Diese Erwägungen halten den Angriffen der Revision im Ergebnis stand.
1. Entgegen der Rechtsansicht des Berufungsgerichts ist der Unfall des Klägers allerdings nicht als Arbeitsunfall (§ 548 Abs. 1 RVO) im Betrieb des S. sen. anzusehen. Dies würde nach § 539 Abs. 2 RVO voraussetzen, daß der Kläger in dem Unternehmen wie ein nach § 539 Abs. 1 Nr. 1 RVO Versicherter, d.h. wie ein aufgrund eines Lehrverhältnisses Beschäftigter, tätig geworden ist. Dem steht zwar nicht schon der Umstand entgegen, daß der Hessische Gemeinde-Unfallversicherungsverband den Verkehrsunfall als Schulunfall des Klägers anerkannt hat, da ein Schadensereignis mehreren Betrieben zuzurechnen sein kann (vgl. Senatsurteile vom 22. September 1981 – VI ZR 55/80 = VersR 1982, 40, 41 und vom 22. Juni 1982 – VI ZR 240/79 = VersR 1983, 31, 32). Eine Zuordnung des Klägers zu dem Unternehmen des S. sen. läßt sich aber mit dem Zweck und der Ausgestaltung des vom Kläger abgeleisteten Betriebspraktikums nicht vereinbaren.

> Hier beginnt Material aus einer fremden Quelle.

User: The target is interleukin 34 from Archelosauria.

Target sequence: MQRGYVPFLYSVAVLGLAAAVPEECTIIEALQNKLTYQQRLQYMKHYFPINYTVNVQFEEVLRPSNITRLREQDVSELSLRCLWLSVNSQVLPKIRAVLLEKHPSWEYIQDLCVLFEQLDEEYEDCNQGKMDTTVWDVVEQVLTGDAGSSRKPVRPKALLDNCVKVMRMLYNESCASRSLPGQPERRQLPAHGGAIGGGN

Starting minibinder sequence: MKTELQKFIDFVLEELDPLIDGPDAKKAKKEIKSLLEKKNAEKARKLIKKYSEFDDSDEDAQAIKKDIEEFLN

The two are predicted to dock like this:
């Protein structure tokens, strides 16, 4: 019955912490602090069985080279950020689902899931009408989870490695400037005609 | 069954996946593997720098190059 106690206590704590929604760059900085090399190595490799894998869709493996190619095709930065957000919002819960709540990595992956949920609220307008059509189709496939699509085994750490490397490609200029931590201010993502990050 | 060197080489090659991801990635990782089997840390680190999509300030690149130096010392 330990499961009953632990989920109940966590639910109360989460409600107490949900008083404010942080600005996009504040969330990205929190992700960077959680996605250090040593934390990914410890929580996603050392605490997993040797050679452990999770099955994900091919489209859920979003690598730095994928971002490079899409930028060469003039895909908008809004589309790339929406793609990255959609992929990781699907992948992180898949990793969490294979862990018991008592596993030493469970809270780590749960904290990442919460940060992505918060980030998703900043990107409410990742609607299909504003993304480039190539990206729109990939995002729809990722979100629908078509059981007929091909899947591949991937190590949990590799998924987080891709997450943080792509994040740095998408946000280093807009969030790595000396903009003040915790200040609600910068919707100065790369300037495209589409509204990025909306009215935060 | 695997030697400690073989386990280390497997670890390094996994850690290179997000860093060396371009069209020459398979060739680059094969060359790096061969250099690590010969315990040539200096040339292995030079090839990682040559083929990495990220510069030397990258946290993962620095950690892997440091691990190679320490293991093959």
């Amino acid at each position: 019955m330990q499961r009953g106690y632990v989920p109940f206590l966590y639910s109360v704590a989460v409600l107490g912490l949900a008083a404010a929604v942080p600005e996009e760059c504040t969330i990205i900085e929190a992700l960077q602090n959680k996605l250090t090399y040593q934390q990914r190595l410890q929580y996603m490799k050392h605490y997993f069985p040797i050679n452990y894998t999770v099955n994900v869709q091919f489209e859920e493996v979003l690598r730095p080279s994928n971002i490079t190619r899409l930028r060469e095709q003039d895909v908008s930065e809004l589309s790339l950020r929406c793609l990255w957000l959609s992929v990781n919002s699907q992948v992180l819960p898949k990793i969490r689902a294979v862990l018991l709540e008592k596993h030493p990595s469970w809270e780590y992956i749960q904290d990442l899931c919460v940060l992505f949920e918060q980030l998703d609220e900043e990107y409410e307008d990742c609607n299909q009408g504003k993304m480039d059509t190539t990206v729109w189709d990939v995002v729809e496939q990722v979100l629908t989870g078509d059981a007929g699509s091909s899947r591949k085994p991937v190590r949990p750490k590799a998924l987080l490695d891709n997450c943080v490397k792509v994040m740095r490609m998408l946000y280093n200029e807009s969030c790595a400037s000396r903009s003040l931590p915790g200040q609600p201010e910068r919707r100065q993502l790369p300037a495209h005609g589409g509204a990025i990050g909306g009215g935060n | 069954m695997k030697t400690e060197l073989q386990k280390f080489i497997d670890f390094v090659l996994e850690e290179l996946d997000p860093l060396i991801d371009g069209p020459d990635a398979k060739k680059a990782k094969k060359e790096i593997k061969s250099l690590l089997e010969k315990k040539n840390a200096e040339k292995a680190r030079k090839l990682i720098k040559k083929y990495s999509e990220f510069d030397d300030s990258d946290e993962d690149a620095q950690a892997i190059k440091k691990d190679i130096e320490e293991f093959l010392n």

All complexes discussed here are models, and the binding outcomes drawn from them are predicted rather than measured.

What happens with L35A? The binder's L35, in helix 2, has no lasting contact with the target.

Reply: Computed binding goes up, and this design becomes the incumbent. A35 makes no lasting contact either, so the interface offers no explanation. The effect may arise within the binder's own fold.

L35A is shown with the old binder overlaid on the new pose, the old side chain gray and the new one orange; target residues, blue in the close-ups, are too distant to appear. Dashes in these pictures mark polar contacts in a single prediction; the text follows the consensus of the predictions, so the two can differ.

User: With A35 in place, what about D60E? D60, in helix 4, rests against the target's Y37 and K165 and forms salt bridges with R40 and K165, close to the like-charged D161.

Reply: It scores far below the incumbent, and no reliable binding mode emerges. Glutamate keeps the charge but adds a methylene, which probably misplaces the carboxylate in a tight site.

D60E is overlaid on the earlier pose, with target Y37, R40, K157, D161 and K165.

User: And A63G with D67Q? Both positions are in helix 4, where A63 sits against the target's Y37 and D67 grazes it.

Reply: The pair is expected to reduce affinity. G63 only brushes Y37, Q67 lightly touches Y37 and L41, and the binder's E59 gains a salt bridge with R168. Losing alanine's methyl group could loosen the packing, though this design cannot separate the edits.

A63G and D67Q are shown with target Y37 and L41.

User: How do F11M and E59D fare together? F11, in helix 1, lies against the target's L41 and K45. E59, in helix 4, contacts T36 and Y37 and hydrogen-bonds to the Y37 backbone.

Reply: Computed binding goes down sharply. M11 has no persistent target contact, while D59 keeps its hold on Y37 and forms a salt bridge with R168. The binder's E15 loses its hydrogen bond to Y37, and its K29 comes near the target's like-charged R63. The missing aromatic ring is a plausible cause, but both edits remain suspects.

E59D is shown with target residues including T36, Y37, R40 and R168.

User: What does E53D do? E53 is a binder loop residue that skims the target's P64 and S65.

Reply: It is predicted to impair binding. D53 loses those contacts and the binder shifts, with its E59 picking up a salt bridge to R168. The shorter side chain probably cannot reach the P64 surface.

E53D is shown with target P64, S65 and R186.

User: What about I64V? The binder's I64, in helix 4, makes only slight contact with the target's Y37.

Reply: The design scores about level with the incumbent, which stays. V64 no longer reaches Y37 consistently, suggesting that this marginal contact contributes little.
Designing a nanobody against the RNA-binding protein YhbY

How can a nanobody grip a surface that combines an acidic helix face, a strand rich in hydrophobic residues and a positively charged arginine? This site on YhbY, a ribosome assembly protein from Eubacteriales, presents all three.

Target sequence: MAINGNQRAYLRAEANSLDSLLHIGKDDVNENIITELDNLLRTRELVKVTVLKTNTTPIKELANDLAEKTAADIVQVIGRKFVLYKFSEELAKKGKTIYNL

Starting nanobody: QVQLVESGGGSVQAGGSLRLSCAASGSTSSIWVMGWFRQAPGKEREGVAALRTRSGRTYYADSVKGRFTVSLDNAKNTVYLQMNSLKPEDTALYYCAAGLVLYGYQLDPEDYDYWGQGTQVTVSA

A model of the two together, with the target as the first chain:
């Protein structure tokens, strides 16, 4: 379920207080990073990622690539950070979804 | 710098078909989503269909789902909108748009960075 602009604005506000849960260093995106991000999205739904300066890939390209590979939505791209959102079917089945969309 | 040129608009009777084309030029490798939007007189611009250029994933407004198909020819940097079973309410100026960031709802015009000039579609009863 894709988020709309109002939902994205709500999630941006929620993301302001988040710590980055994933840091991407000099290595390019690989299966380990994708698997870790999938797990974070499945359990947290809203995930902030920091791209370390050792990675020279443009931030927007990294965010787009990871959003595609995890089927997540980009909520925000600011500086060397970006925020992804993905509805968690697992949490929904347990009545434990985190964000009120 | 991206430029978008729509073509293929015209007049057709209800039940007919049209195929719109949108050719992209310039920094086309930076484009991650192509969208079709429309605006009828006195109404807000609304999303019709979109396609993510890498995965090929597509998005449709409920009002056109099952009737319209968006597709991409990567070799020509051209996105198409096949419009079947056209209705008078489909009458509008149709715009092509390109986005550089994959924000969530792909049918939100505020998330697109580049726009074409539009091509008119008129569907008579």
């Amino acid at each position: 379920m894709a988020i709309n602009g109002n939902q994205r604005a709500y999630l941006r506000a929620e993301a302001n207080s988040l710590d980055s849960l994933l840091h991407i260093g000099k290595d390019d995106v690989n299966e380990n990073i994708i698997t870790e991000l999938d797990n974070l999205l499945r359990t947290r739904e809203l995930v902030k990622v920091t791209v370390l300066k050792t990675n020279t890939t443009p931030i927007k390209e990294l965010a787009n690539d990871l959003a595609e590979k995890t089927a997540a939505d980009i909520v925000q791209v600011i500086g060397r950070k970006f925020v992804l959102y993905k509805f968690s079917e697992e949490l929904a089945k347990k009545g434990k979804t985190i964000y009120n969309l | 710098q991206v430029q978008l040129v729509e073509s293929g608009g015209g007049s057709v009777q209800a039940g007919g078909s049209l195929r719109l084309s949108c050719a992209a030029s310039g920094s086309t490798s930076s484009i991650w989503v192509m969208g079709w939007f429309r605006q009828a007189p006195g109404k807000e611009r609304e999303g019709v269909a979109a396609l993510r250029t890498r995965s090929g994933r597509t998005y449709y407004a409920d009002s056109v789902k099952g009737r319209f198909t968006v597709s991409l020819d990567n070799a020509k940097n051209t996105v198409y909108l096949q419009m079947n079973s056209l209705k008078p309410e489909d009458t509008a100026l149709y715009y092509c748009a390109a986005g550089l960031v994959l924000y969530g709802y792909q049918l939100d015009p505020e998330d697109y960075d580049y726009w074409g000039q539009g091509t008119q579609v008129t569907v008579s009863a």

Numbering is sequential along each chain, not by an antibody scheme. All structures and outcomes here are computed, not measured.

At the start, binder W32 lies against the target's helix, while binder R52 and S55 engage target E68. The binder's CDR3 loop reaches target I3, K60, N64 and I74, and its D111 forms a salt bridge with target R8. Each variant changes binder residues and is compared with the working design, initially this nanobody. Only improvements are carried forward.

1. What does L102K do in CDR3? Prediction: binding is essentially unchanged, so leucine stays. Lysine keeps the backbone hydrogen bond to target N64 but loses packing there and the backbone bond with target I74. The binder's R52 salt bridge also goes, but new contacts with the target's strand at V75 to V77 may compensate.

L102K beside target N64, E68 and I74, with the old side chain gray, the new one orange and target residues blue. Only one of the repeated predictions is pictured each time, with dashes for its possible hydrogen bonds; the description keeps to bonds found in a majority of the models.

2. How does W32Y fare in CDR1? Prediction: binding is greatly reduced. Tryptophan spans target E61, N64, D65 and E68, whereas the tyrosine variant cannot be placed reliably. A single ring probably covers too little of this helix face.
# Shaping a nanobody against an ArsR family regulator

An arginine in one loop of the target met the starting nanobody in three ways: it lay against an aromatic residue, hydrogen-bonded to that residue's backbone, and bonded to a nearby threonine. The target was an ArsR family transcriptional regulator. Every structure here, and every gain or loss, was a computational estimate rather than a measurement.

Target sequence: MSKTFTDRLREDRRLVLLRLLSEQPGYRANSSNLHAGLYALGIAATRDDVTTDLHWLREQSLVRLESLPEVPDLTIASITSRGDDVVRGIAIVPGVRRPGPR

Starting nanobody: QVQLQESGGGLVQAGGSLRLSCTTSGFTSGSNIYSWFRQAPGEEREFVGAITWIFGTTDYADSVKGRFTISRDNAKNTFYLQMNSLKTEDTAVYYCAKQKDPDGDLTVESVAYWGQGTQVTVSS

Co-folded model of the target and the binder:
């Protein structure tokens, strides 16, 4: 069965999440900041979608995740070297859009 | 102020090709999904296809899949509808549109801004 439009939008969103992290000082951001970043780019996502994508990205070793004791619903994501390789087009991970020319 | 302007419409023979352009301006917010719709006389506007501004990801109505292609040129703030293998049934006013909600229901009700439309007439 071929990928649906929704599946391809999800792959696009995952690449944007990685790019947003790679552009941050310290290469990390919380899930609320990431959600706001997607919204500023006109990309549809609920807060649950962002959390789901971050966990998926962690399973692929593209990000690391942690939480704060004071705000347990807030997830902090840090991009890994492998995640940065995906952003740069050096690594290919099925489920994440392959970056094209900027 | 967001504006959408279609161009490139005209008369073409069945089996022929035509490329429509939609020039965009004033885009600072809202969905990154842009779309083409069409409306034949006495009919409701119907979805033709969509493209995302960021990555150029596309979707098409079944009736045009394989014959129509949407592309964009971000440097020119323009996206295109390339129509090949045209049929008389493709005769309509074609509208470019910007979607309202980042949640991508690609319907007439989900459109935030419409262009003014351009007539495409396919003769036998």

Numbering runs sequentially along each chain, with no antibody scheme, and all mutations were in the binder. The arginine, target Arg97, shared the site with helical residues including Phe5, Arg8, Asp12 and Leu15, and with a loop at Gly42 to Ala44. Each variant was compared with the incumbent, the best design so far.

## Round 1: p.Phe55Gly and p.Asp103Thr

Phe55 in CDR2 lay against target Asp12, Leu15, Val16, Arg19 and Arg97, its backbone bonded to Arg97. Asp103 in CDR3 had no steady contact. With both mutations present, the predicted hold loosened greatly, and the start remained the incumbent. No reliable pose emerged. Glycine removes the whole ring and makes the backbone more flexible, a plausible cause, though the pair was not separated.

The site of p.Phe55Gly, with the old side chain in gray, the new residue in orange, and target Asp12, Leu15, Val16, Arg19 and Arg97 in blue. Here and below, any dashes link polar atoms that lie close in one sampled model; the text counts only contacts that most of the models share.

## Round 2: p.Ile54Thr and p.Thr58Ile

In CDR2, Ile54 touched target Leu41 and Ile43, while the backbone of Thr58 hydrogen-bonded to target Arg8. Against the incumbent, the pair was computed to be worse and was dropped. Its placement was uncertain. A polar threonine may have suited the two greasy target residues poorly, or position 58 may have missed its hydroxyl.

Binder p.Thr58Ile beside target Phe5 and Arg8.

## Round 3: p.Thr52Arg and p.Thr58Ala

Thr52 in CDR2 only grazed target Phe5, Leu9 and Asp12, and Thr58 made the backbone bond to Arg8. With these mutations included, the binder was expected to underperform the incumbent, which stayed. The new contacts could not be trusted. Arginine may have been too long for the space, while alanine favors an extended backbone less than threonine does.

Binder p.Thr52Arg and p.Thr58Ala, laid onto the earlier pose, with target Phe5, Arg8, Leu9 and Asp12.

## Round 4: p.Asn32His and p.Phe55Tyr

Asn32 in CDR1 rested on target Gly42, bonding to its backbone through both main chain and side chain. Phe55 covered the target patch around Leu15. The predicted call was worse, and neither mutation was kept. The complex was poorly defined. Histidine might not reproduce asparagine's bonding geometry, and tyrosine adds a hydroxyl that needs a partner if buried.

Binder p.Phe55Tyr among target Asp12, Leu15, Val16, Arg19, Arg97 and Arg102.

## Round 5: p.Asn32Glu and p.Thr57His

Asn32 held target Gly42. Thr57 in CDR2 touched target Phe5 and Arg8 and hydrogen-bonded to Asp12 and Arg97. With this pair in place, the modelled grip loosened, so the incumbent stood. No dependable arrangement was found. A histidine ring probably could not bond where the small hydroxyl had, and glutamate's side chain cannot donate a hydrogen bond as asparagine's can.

Nach den „Richtlinien für die Durchführung der Betriebspraktika für Schüler der Mittelstufe allgemeinbildender Schulen” (Erlaß des Hess. Kultusministers vom 1. September 1975 – II B 5–1005/34 = Amtsblatt 1975, 588 in der Fassung des Erlasses vom 17. Oktober 1977 – IV B 3–820/331–56 = Amtsblatt 1977, 569) sind die Betriebspraktika Schulveranstaltungen (Nr. 2.1), die in dem Betrieb als Unterrichtsort durchgeführt werden (Nr. 2.2) und die weder ein Ausbildungs- noch ein Beschäftigungsverhältnis des Schülers zu dem Betriebsinhaber begründen (Nr. 2.4). Aus diesem Grunde bleibt der Schüler nach Nr. 2.5.1.1 der Richtlinien auch während des Praktikums weiterhin gemäß § 539 Abs. 1 Nr. 14 b RVO gegen Arbeitsunfall versichert (vgl. dazu Brackmann, Handbuch der Sozialversicherung Bd. II S. 483 m; Lauterbach, Unfallversicherung 3. Aufl., § 539 Anm. 85 S. 148/8; Doku-Nr. 141, 241 in WzS 1971, 270, 271). Zwar darf der Schüler im Rahmen des Praktikums auch leichtere Arbeiten ausführen (Richtlinien Nrn. 3.4.3 ff; Zmarzlik JArbSchG 2. Aufl. § 5 Rdn. 10). Diese dienen aber nicht wirtschaftlichen Zwecken des Unternehmers (Molitor/Volmer/Gennelmann, JArbSchG 2. Aufl. § 5 Rdn. 13); sie sollen vielmehr dem Schüler Einsichten in das Arbeits-, Berufs- und Wirtschaftsleben vermitteln und ihm Gelegenheit geben, durch die Erprobung seiner Neigungen, Fähigkeiten und Fertigkeiten unter den Bedingungen eines bestimmten Berufsfeldes Erfahrungen zu gewinnen (Richtlinien Nrn. 1.1 und 1.2). Diese Ausgestaltung der Betriebspraktika zeigt allerdings, daß der Übergang zwischen Schul- und Berufsausbildung fließend geworden ist (vgl. A [Allgemeiner Teil] der amtlichen Begründung zum Entwurf eines Gesetzes über die Unfallversicherung für Schüler und Studenten, BT-Drucks. VI/1333 S. 3). Demgemäß sagt auch Nr. 2.4 Satz 3 der Richtlinien (in der Fassung des Erlasses vom 17. Oktober 1977 = a.a.O.), daß die Betriebspraktika einem Ausbildungsverhältnis im Sinne des § 1 Abs. 1 Nr. 4 JArbSchG ähnlich sind. Das ändert aber nichts daran, daß sie Schulveranstaltungen darstellen und daß deshalb die Praktikanten nicht wie Auszubildende behandelt und über § 539 Abs. 2 RVO dem Unternehmen zugeordnet werden können, in dem das Betriebspraktikum durchgeführt wird.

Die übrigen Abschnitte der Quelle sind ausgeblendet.